## Problem
Before repeating the entries below, strip out every picture and keep all else as it is.

** Opening Excerpted data block **

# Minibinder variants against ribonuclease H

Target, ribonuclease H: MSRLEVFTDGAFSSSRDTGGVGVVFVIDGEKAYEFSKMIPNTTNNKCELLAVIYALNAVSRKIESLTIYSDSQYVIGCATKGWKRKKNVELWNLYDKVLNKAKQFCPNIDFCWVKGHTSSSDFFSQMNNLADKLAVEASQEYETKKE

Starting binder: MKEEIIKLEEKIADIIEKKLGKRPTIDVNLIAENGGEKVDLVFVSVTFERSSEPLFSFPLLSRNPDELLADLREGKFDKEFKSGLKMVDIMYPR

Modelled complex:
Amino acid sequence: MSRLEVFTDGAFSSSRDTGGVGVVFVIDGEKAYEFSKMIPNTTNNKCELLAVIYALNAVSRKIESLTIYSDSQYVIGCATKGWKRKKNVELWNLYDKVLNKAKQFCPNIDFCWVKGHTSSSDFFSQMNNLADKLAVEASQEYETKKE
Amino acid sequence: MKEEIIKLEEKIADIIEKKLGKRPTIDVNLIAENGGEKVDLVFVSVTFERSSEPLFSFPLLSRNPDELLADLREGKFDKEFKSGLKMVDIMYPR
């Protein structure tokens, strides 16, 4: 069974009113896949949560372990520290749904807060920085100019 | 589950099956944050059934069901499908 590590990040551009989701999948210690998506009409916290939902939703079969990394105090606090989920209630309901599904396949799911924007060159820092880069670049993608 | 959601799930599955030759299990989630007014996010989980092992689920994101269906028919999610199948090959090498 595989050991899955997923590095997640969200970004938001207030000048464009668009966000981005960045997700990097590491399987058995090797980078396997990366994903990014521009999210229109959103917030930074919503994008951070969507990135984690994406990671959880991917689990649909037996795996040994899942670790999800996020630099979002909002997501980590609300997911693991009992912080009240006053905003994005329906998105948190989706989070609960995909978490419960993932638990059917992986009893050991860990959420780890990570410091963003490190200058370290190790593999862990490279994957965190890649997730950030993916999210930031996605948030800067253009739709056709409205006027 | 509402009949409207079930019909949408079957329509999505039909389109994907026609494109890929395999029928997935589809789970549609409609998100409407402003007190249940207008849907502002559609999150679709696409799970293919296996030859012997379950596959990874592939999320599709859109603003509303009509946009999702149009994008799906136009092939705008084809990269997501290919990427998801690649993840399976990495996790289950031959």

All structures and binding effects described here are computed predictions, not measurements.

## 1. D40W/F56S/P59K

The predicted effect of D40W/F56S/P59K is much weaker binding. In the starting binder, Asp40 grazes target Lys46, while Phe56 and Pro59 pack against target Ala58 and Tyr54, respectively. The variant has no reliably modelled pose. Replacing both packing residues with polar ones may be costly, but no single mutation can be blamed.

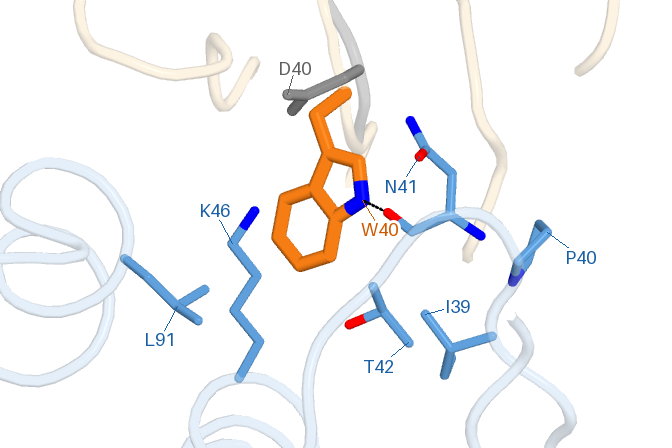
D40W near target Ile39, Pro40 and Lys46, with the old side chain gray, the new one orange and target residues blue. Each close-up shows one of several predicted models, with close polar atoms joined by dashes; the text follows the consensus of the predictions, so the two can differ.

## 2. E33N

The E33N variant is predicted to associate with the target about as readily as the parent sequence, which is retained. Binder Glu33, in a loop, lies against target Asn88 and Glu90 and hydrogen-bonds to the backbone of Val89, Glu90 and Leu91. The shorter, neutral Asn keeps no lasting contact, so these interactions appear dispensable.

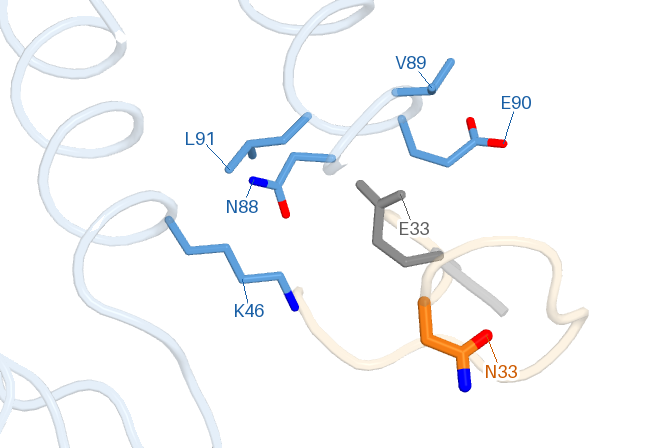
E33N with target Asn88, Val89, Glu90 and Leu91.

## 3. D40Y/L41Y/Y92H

** Closing Excerpted data block **

## Answer space
# Minibinder variants against ribonuclease H

Target, ribonuclease H: MSRLEVFTDGAFSSSRDTGGVGVVFVIDGEKAYEFSKMIPNTTNNKCELLAVIYALNAVSRKIESLTIYSDSQYVIGCATKGWKRKKNVELWNLYDKVLNKAKQFCPNIDFCWVKGHTSSSDFFSQMNNLADKLAVEASQEYETKKE

Starting binder: MKEEIIKLEEKIADIIEKKLGKRPTIDVNLIAENGGEKVDLVFVSVTFERSSEPLFSFPLLSRNPDELLADLREGKFDKEFKSGLKMVDIMYPR

Modelled complex:
Amino acid sequence: MSRLEVFTDGAFSSSRDTGGVGVVFVIDGEKAYEFSKMIPNTTNNKCELLAVIYALNAVSRKIESLTIYSDSQYVIGCATKGWKRKKNVELWNLYDKVLNKAKQFCPNIDFCWVKGHTSSSDFFSQMNNLADKLAVEASQEYETKKE
Amino acid sequence: MKEEIIKLEEKIADIIEKKLGKRPTIDVNLIAENGGEKVDLVFVSVTFERSSEPLFSFPLLSRNPDELLADLREGKFDKEFKSGLKMVDIMYPR
């Protein structure tokens, strides 16, 4: 069974009113896949949560372990520290749904807060920085100019 | 589950099956944050059934069901499908 590590990040551009989701999948210690998506009409916290939902939703079969990394105090606090989920209630309901599904396949799911924007060159820092880069670049993608 | 959601799930599955030759299990989630007014996010989980092992689920994101269906028919999610199948090959090498 595989050991899955997923590095997640969200970004938001207030000048464009668009966000981005960045997700990097590491399987058995090797980078396997990366994903990014521009999210229109959103917030930074919503994008951070969507990135984690994406990671959880991917689990649909037996795996040994899942670790999800996020630099979002909002997501980590609300997911693991009992912080009240006053905003994005329906998105948190989706989070609960995909978490419960993932638990059917992986009893050991860990959420780890990570410091963003490190200058370290190790593999862990490279994957965190890649997730950030993916999210930031996605948030800067253009739709056709409205006027 | 509402009949409207079930019909949408079957329509999505039909389109994907026609494109890929395999029928997935589809789970549609409609998100409407402003007190249940207008849907502002559609999150679709696409799970293919296996030859012997379950596959990874592939999320599709859109603003509303009509946009999702149009994008799906136009092939705008084809990269997501290919990427998801690649993840399976990495996790289950031959």

All structures and binding effects described here are computed predictions, not measurements.

## 1. D40W/F56S/P59K

The predicted effect of D40W/F56S/P59K is much weaker binding. In the starting binder, Asp40 grazes target Lys46, while Phe56 and Pro59 pack against target Ala58 and Tyr54, respectively. The variant has no reliably modelled pose. Replacing both packing residues with polar ones may be costly, but no single mutation can be blamed.

D40W near target Ile39, Pro40 and Lys46, with the old side chain gray, the new one orange and target residues blue. Each close-up shows one of several predicted models, with close polar atoms joined by dashes; the text follows the consensus of the predictions, so the two can differ.

## 2. E33N

The E33N variant is predicted to associate with the target about as readily as the parent sequence, which is retained. Binder Glu33, in a loop, lies against target Asn88 and Glu90 and hydrogen-bonds to the backbone of Val89, Glu90 and Leu91. The shorter, neutral Asn keeps no lasting contact, so these interactions appear dispensable.

E33N with target Asn88, Val89, Glu90 and Leu91.

## 3. D40Y/L41Y/Y92H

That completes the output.